In the sections below, we discuss these theories and findings to develop a perspective on affective meanings as a genuinely relational complement to denotative understandings of meaning. Affective meanings, we argue, are particularly useful for depicting the situational and relational dynamics of meaning which feed from a combination of (a) the individual and idiosyncratic horizons of affective meaning and experience and (b) the socially shared and institutionalised denotative aspects of meaning. In doing so, we combine two lines of theorising on affect: approaches from cultural studies that put a strong emphasis on the ontological relationality of affect, and affect control theory, which accounts for situational and structured aspects of meaning making and the relational constitution of identities.
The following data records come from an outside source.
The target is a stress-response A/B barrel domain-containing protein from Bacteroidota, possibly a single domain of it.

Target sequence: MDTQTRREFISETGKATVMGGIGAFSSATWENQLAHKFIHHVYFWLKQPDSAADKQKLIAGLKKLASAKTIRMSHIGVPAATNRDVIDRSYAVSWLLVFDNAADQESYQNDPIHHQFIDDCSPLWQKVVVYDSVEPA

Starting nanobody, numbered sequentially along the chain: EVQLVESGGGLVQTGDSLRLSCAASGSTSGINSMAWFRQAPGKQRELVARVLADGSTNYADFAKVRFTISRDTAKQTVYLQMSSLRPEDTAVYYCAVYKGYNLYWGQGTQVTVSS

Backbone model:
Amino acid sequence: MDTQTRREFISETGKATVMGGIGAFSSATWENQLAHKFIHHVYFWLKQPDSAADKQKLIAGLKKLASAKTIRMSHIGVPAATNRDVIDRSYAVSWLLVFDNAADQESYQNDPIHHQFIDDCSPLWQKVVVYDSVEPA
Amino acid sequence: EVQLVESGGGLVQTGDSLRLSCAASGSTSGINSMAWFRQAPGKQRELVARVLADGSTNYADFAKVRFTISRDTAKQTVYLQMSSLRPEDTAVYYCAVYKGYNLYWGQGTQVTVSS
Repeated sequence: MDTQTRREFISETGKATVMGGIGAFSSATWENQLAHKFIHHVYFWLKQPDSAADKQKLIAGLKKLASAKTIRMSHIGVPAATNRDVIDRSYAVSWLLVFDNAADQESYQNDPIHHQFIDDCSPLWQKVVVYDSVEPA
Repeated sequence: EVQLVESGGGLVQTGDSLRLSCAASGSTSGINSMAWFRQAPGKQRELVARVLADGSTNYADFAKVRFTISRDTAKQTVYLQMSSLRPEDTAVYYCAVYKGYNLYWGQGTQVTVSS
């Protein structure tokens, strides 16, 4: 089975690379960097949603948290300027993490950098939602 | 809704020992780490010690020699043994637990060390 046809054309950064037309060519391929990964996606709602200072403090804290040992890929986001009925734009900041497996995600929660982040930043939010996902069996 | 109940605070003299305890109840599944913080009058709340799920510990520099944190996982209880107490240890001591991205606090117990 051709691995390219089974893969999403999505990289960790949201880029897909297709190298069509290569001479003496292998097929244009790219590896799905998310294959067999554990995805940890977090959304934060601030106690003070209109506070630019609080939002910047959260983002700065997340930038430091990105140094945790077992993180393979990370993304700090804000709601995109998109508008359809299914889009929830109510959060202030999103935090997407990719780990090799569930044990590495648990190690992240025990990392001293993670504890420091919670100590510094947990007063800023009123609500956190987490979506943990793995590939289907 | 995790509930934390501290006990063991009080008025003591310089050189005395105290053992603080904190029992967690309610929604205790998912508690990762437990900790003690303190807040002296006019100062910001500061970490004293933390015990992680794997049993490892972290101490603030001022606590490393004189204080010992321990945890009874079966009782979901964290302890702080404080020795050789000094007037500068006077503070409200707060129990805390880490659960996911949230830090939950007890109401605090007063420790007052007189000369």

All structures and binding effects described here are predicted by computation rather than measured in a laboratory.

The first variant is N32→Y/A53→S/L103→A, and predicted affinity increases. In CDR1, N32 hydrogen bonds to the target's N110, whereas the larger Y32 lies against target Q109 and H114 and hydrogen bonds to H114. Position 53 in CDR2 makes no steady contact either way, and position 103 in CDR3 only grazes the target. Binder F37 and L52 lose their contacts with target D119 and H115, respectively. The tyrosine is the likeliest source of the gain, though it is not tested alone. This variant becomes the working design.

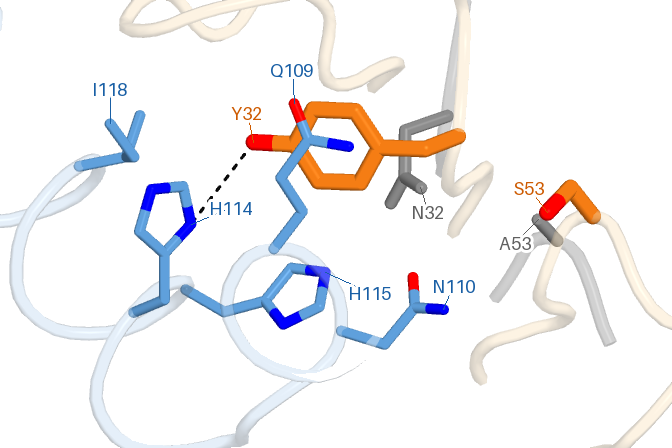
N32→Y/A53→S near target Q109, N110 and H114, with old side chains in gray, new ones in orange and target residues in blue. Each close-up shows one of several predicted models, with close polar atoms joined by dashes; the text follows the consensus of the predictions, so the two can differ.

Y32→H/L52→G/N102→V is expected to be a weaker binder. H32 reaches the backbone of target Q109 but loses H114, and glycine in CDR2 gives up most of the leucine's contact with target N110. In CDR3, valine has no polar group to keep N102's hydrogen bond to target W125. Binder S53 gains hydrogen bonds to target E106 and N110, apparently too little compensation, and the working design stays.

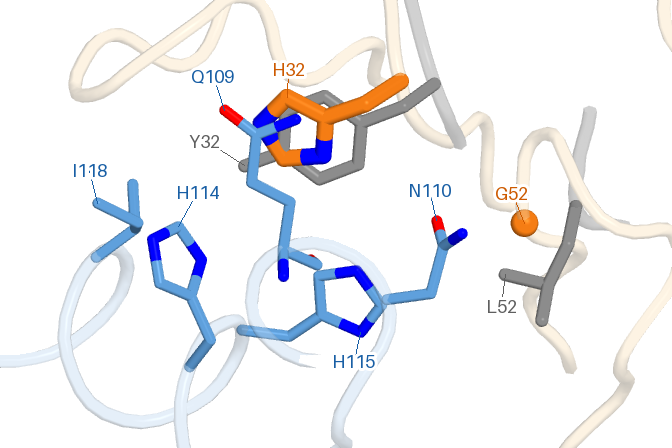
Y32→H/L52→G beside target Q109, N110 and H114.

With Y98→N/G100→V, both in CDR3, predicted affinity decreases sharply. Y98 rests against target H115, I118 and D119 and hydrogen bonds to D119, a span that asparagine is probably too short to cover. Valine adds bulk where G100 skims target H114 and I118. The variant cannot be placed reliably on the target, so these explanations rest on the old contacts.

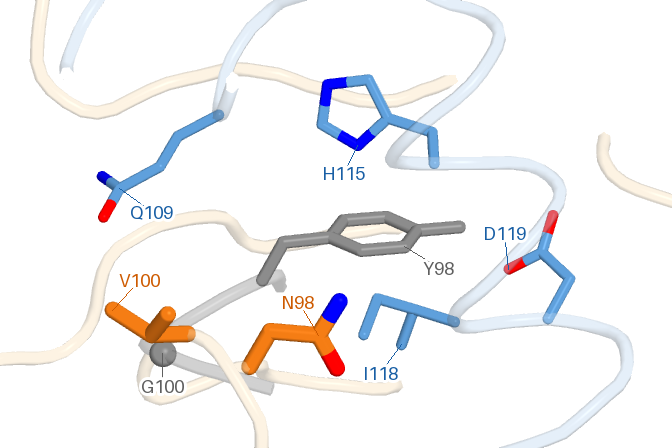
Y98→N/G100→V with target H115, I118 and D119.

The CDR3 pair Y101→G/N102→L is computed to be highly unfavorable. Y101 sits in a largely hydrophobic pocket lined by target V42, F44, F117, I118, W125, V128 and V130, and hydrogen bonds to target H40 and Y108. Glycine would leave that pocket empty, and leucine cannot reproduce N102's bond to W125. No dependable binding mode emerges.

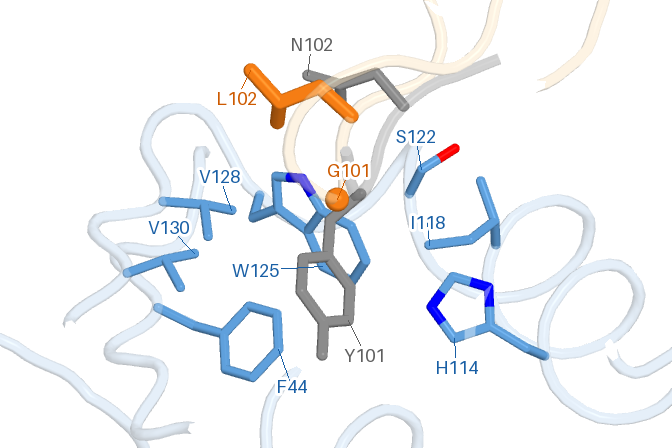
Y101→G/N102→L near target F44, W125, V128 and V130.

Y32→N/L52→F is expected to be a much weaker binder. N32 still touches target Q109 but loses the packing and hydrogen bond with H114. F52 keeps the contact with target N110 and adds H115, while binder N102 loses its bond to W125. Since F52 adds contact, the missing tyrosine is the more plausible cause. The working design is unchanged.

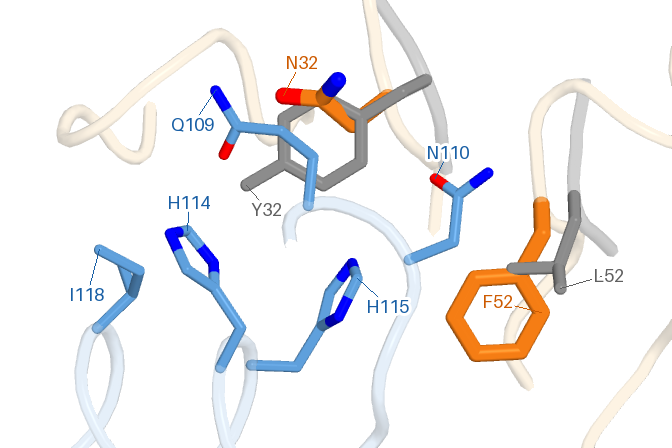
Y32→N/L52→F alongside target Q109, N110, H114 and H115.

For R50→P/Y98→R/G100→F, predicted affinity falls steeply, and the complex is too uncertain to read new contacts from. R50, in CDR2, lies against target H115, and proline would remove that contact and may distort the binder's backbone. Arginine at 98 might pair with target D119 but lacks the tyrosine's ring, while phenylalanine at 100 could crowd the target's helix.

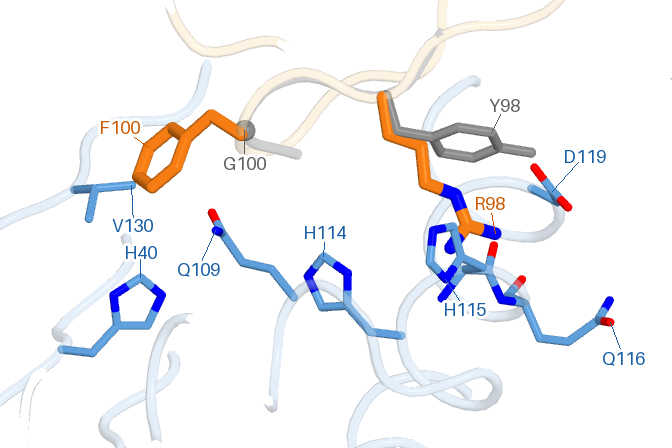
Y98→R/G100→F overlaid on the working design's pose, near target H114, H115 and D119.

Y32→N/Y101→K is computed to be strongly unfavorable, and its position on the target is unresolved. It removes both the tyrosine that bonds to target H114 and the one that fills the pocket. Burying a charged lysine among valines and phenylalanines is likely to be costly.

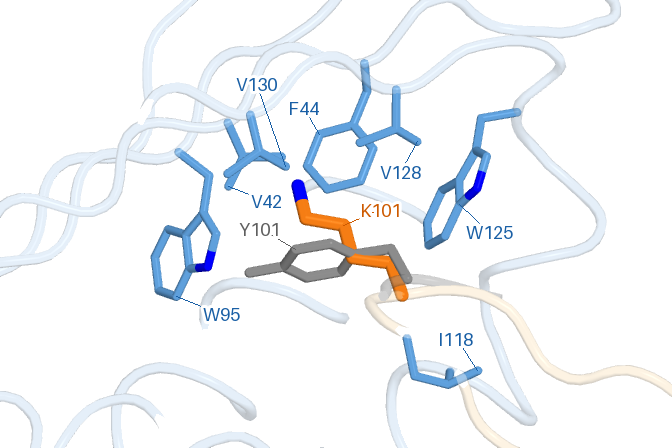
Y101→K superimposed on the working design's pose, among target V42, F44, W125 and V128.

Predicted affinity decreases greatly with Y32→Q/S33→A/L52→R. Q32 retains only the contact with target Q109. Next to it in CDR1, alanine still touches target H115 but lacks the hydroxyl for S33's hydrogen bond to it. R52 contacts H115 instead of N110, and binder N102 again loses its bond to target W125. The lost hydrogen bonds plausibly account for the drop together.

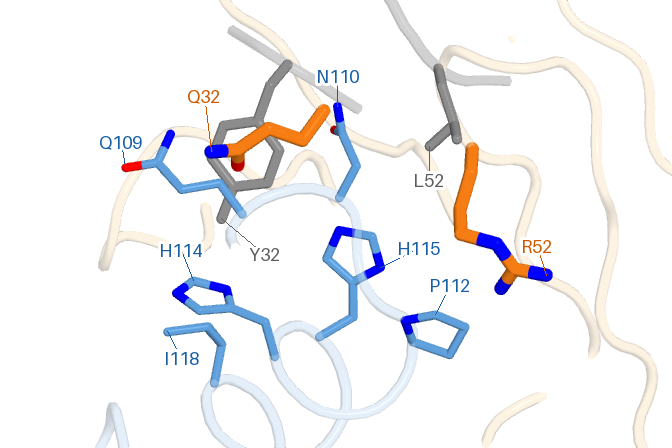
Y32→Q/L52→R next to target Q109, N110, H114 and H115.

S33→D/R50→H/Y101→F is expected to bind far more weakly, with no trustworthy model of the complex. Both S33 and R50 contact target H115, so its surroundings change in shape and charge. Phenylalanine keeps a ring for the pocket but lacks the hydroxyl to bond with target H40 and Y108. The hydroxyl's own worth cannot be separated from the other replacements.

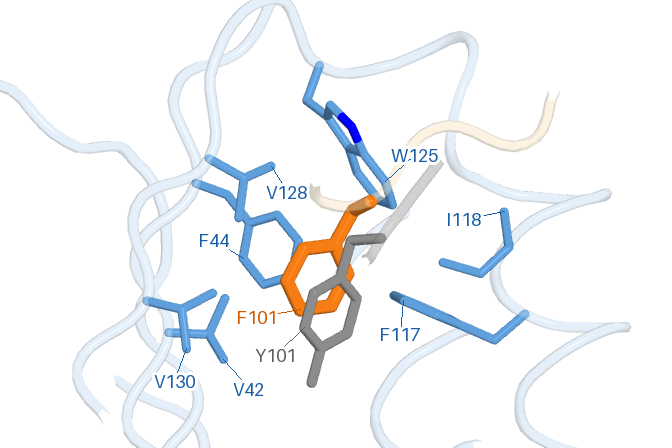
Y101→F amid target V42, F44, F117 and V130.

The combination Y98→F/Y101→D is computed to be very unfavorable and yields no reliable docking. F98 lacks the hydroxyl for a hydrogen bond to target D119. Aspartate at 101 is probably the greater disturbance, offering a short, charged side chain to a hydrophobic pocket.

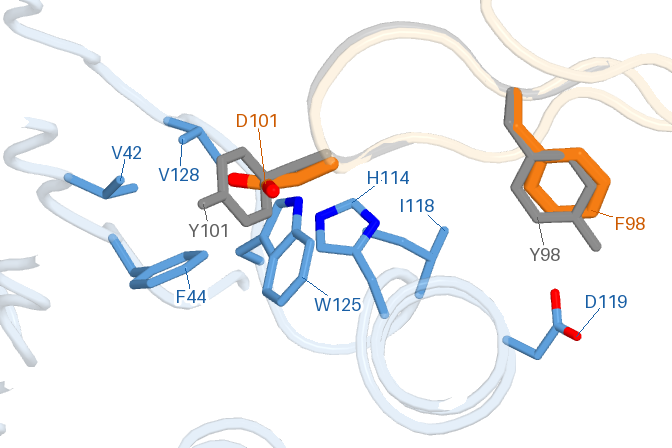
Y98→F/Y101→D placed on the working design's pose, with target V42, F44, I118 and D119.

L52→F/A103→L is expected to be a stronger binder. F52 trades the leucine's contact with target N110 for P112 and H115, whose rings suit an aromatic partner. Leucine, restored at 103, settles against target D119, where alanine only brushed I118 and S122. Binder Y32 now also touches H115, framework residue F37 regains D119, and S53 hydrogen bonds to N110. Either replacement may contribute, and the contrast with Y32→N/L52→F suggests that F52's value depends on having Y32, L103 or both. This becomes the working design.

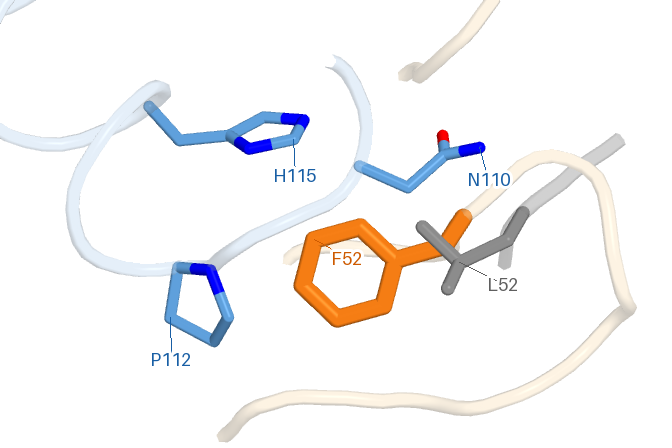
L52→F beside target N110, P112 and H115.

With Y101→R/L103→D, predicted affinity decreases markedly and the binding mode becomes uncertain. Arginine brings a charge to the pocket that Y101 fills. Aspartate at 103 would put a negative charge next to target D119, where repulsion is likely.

Affects as social relationality

The concept of affect has recently been elaborated, especially in cultural studies, as a genuinely relational construct that relates bodies of different kinds to each other (Seigworth and Gregg, 2010; Mühlhoff, 2015). The concept oscillates between strong ontological assumptions (for example, Massumi, 2002) and more phenomenological perspectives (for example, Ahmed, 2004). Compared to understandings of affect in psychology and sociology (for example, Russell and Barrett, 1999; Heise, 2010), this approach is strict in that affect is never only a ‘state’ or ‘characteristic’ of an individual, but can only be understood as genuinely relational.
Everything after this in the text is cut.